- _AVAILABLE RECORDS_:
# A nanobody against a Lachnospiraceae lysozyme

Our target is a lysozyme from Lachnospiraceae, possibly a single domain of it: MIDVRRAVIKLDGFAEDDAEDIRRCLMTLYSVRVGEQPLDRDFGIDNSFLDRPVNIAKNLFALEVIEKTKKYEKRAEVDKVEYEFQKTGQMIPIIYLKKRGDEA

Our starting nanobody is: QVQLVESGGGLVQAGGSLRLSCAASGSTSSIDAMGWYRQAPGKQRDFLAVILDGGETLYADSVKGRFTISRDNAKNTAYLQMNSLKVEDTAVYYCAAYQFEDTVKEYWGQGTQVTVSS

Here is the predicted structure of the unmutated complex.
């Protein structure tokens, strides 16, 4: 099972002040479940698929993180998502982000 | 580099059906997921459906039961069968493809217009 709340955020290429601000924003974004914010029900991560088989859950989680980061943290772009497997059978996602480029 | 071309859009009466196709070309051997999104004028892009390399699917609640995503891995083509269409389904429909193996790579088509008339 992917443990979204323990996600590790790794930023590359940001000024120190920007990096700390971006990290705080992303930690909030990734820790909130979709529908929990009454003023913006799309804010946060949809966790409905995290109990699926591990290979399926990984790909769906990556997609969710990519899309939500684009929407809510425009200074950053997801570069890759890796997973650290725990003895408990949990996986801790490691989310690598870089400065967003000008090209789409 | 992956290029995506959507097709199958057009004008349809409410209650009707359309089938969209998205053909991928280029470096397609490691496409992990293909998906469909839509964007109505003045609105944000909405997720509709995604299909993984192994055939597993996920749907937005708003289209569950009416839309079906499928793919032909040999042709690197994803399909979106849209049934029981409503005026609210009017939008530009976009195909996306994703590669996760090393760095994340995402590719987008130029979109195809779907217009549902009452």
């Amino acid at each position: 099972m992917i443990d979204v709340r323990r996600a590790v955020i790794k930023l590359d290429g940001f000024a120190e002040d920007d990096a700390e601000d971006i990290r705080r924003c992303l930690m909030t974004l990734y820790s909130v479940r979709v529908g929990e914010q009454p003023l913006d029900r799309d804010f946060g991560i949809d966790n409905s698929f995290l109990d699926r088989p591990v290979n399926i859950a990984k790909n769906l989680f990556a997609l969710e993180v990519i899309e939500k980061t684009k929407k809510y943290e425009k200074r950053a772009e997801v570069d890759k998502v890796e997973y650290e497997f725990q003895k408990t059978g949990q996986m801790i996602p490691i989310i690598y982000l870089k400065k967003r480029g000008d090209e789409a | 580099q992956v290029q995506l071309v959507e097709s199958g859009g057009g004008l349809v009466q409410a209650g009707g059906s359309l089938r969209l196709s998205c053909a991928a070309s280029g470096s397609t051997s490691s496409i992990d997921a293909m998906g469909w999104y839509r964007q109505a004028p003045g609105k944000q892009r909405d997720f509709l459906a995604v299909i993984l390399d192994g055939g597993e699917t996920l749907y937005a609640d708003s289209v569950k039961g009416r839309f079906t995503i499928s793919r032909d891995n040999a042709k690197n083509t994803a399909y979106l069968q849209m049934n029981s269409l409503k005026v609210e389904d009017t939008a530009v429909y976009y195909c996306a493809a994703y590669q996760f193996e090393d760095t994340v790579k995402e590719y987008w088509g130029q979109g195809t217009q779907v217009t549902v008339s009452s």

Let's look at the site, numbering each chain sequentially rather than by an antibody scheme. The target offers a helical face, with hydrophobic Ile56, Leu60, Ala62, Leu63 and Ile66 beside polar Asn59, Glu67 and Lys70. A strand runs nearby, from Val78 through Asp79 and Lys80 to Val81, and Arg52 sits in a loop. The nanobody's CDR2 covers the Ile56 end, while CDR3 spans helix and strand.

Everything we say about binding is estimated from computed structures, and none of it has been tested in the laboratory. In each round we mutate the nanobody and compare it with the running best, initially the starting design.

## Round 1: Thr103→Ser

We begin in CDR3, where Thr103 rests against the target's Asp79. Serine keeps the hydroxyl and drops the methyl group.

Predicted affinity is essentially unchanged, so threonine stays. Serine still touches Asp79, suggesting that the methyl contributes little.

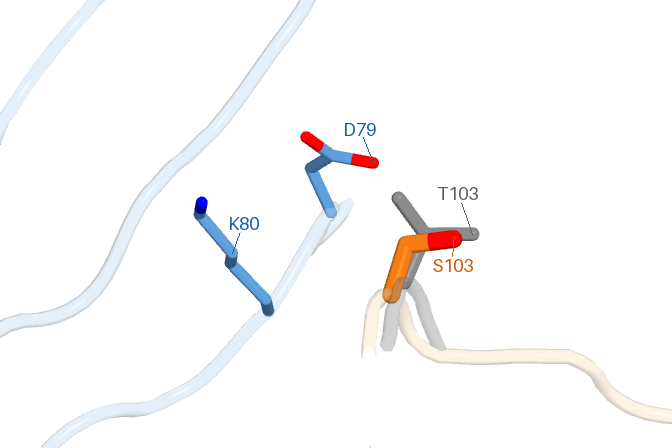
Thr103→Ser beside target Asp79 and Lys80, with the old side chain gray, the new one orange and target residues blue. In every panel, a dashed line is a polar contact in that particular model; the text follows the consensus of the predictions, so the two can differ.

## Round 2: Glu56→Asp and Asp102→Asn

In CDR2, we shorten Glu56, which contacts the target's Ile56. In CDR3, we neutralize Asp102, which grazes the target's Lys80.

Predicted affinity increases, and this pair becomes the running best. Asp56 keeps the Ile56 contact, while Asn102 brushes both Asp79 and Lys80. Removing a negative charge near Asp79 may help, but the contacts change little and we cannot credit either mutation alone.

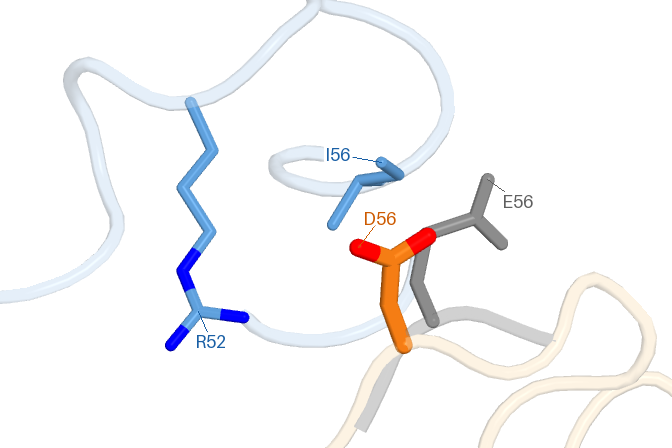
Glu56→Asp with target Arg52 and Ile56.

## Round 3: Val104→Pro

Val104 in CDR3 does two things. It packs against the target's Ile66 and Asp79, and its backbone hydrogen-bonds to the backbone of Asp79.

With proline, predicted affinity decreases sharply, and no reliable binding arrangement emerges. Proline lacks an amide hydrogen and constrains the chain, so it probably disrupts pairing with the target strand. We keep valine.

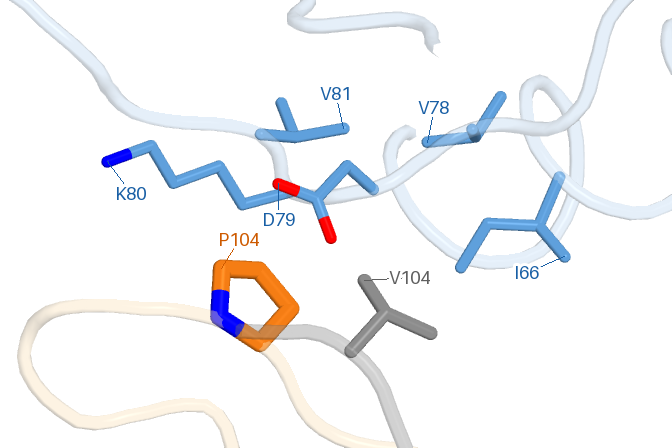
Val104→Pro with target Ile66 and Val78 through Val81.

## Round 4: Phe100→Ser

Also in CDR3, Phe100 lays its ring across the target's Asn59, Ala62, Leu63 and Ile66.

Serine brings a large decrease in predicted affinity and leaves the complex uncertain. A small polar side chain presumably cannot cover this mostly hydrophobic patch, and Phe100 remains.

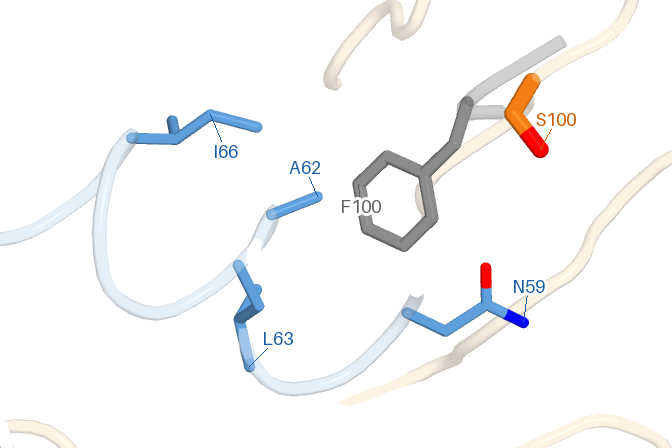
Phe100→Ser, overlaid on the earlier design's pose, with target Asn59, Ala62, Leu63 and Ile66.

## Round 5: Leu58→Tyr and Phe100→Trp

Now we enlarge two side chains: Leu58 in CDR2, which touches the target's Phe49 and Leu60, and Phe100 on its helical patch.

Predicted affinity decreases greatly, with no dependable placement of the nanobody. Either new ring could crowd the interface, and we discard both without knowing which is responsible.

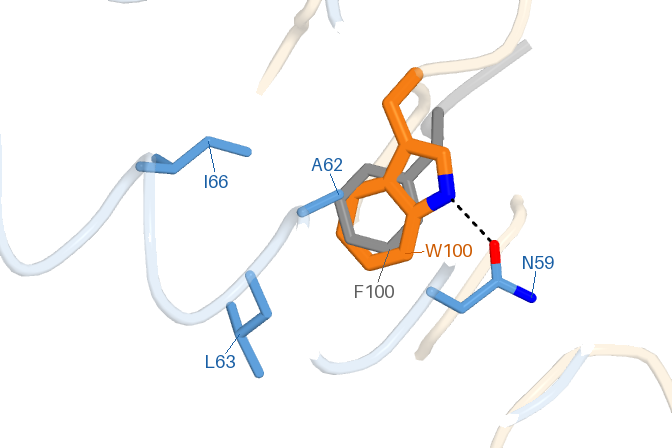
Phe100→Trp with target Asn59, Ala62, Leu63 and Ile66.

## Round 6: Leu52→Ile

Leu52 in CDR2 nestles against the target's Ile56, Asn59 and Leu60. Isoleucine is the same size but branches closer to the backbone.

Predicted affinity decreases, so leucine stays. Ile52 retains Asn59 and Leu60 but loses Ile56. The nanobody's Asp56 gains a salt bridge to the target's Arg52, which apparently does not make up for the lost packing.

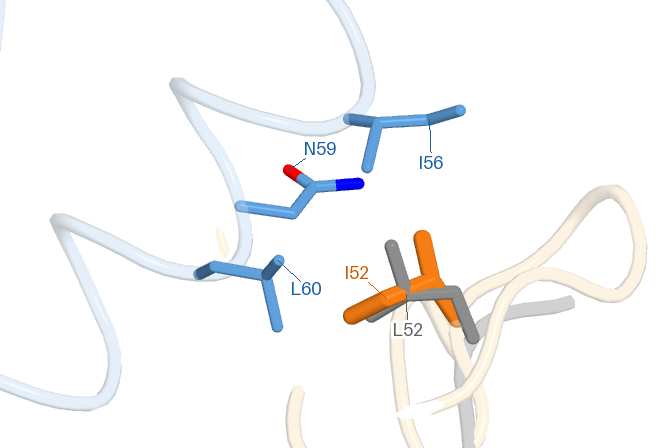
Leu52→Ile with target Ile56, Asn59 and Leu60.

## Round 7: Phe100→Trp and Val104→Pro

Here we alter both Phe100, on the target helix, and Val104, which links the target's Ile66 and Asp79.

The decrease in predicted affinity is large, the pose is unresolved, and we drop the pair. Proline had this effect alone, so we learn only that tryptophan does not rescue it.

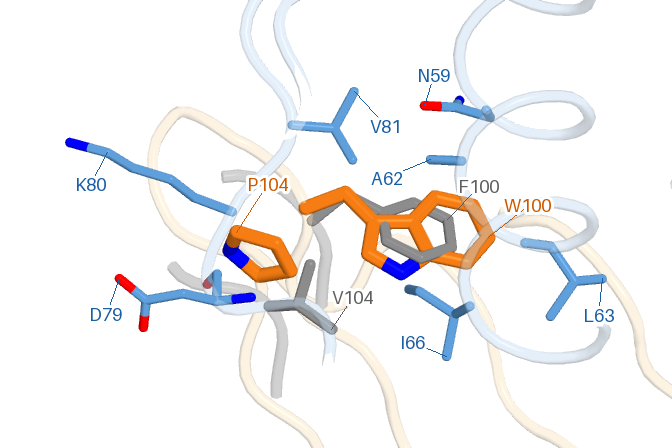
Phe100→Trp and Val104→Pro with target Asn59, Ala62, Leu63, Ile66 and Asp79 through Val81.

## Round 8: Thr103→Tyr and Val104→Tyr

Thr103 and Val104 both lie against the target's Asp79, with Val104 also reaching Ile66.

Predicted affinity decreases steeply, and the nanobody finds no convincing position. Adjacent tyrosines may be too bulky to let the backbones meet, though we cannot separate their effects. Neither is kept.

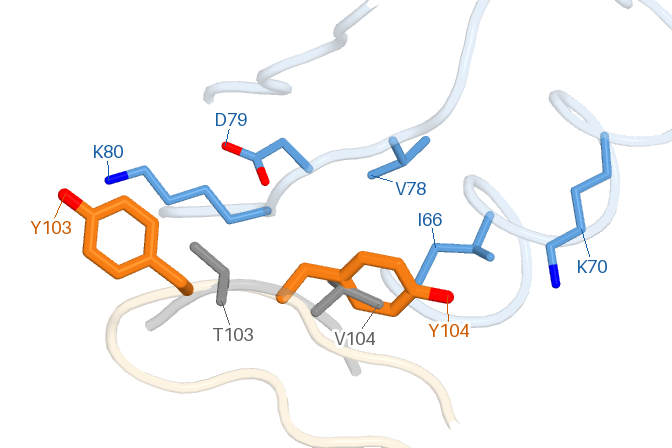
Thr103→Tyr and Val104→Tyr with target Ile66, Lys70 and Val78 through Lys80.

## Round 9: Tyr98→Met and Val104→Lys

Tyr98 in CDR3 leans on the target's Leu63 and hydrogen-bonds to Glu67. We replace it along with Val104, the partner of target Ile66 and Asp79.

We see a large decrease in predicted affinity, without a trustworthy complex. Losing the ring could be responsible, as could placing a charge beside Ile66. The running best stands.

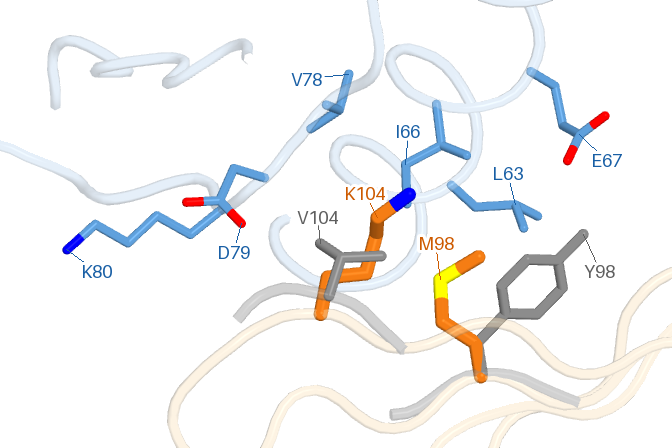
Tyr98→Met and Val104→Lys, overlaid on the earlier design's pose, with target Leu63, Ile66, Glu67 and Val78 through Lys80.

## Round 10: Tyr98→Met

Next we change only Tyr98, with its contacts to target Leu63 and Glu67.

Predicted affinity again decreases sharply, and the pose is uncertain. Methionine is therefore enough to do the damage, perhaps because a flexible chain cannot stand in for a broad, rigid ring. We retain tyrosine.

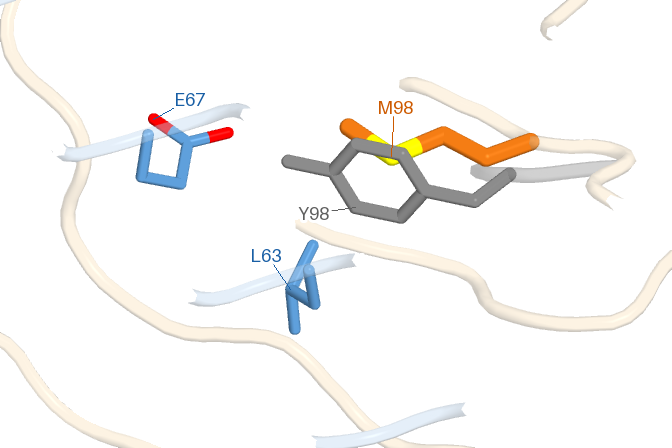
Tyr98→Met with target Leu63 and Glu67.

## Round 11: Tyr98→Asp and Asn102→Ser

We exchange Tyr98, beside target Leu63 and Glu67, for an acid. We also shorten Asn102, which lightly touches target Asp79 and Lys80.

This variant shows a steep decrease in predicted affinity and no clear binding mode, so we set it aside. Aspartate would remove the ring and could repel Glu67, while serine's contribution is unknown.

- _EXERCISE_: Lines containing the word "bonds" must all be returned from the material above.

- _RESPONSE FOR THIS EXERCISE_:
Val104 in CDR3 does two things. It packs against the target's Ile66 and Asp79, and its backbone hydrogen-bonds to the backbone of Asp79.
Tyr98 in CDR3 leans on the target's Leu63 and hydrogen-bonds to Glu67. We replace it along with Val104, the partner of target Ile66 and Asp79.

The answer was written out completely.